Exercise:
Check every line of the entries below for "model", and copy the lines that have it.

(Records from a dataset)
========================================================================

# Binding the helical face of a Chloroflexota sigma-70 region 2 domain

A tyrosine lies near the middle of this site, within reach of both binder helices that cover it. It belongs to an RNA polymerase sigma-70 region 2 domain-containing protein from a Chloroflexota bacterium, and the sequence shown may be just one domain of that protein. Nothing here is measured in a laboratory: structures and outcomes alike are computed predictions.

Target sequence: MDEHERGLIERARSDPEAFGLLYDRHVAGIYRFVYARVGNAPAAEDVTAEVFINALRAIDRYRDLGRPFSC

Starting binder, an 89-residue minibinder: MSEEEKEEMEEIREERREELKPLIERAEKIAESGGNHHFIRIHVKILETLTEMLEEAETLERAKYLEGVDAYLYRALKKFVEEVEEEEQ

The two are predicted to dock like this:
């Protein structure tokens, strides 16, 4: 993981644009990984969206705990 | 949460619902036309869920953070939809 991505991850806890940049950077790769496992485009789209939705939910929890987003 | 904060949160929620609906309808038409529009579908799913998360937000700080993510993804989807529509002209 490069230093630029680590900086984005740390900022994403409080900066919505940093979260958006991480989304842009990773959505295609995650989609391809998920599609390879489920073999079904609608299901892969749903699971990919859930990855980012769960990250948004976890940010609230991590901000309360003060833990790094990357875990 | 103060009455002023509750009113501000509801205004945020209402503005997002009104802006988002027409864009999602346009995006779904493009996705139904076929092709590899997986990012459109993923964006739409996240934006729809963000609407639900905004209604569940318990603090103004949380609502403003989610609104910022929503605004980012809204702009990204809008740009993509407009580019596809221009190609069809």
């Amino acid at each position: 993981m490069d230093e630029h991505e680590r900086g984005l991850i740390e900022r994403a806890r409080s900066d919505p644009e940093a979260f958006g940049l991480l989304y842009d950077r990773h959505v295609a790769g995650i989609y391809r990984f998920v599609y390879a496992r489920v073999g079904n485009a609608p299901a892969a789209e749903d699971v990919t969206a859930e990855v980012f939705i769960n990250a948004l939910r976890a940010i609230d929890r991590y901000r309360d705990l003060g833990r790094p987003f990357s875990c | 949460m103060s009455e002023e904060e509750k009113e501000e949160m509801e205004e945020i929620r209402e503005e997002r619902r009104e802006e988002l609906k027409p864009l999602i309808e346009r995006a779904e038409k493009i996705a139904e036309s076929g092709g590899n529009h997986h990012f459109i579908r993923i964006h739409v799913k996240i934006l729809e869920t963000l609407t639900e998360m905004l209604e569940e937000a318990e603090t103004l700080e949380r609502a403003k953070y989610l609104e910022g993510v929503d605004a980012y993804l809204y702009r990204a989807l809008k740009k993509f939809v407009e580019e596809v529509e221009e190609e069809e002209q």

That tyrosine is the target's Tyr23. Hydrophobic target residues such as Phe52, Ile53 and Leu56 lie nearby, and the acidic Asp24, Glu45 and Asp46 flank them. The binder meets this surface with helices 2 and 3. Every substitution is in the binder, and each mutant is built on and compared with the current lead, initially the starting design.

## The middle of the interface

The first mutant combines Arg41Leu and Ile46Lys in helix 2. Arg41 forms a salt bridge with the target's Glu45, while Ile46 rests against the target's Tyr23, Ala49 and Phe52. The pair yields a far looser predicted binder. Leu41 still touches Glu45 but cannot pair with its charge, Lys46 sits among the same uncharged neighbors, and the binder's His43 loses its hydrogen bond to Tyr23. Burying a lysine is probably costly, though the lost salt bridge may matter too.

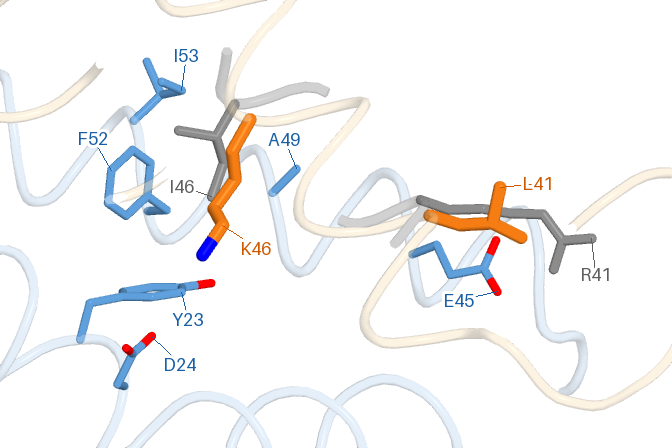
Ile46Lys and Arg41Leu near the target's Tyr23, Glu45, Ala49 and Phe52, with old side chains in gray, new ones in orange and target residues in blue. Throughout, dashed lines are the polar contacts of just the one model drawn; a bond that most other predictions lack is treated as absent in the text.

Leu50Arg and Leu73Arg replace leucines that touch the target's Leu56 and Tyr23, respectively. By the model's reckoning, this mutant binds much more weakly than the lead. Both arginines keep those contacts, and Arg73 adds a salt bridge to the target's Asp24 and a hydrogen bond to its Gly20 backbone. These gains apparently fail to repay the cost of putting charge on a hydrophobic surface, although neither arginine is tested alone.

========================================================================

Completed task:
Ile46Lys and Arg41Leu near the target's Tyr23, Glu45, Ala49 and Phe52, with old side chains in gray, new ones in orange and target residues in blue. Throughout, dashed lines are the polar contacts of just the one model drawn; a bond that most other predictions lack is treated as absent in the text.
Leu50Arg and Leu73Arg replace leucines that touch the target's Leu56 and Tyr23, respectively. By the model's reckoning, this mutant binds much more weakly than the lead. Both arginines keep those contacts, and Arg73 adds a salt bridge to the target's Asp24 and a hydrogen bond to its Gly20 backbone. These gains apparently fail to repay the cost of putting charge on a hydrophobic surface, although neither arginine is tested alone.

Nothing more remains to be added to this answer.